= Temperature paradox =

Logical paradox

The Temperature paradox or Partee's paradox is a classic puzzle in formal semantics and philosophical logic. Formulated by Barbara Partee in the 1970s, it consists of the following argument, which speakers of English judge as wildly invalid.

1. The temperature is ninety.
2. The temperature is rising.
3. Therefore, ninety is rising. (invalid conclusion)

Despite its obvious invalidity, this argument would be valid in most formalizations based on traditional extensional systems of logic. For instance, the following formalization in first order predicate logic would be valid via Leibniz's law:

1. t=90
2. R(t)
3. R(90) (valid conclusion in this formalization)
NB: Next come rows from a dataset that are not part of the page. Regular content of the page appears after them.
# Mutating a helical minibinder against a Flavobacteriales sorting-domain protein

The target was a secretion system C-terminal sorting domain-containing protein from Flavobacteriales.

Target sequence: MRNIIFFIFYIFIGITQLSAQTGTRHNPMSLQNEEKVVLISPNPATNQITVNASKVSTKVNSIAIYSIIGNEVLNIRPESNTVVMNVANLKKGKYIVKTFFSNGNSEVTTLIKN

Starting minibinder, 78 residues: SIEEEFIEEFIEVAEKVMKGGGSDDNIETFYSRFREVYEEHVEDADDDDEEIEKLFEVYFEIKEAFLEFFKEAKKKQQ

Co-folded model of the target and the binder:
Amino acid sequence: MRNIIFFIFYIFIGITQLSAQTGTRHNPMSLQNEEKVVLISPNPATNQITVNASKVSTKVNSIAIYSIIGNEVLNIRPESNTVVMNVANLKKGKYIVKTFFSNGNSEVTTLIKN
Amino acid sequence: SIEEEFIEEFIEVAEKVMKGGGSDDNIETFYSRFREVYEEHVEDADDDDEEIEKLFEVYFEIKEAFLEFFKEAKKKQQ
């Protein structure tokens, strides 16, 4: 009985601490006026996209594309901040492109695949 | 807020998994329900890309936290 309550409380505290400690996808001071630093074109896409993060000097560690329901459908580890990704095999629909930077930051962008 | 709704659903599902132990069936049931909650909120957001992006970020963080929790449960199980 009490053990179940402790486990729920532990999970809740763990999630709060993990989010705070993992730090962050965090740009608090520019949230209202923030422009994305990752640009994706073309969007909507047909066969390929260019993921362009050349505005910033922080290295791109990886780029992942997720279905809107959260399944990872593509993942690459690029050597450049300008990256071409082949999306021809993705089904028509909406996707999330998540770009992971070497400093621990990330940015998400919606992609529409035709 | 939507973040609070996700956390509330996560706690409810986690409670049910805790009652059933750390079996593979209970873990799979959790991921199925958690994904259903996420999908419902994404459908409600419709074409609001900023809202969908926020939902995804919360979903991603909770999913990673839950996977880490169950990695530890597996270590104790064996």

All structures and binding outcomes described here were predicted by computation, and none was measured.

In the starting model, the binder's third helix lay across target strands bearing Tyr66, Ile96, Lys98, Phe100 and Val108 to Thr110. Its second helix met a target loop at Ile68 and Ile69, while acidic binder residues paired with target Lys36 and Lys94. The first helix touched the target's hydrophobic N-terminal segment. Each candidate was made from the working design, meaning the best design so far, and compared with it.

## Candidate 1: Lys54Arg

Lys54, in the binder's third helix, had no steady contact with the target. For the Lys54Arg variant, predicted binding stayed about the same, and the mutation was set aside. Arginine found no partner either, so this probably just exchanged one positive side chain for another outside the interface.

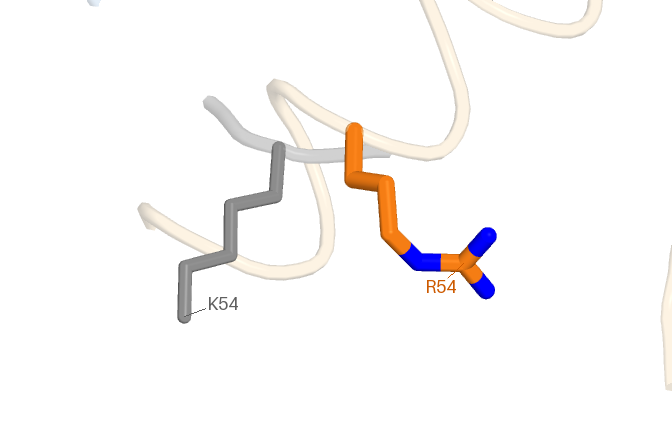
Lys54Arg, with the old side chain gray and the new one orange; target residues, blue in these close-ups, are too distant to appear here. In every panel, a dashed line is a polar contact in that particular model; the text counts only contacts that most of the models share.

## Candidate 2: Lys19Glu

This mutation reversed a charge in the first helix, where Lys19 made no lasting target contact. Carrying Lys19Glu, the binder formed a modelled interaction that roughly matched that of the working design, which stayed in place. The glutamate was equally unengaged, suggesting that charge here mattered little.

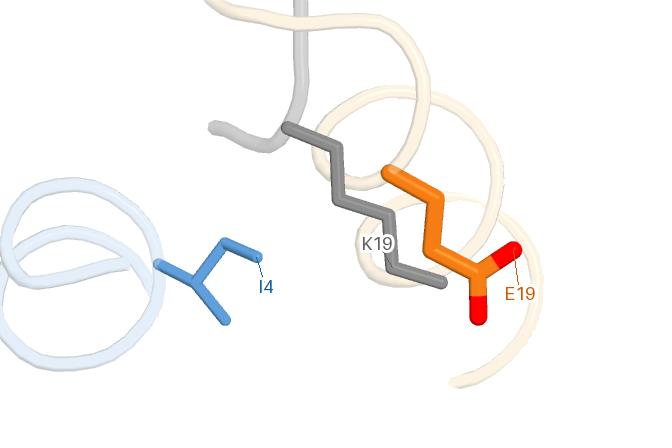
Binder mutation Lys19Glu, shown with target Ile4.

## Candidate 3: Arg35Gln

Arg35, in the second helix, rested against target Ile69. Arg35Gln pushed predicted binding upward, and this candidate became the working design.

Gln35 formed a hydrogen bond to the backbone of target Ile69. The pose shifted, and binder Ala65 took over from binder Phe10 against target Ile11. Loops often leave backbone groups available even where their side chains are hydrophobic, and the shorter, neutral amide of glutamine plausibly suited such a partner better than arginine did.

To correctly predict the invalidity of the argument without abandoning Leibniz's Law, a formalization must capture the fact that the first premise makes a claim about the temperature at a particular point in time, while the second makes an assertion about how it changes over time. One way of doing so, proposed by Richard Montague, is to adopt an intensional logic for natural language, thus allowing "the temperature" to denote its extension in the first premise and its intension in the second.

1. extension(t)=90
2. R(intension(t))
3. R(90) (invalid conclusion)

Thus, Montague took the paradox as evidence that nominals denote individual concepts, defined as functions from a world-time pair to an individual. Later analyses build on this general idea, but differ in the specifics of the formalization.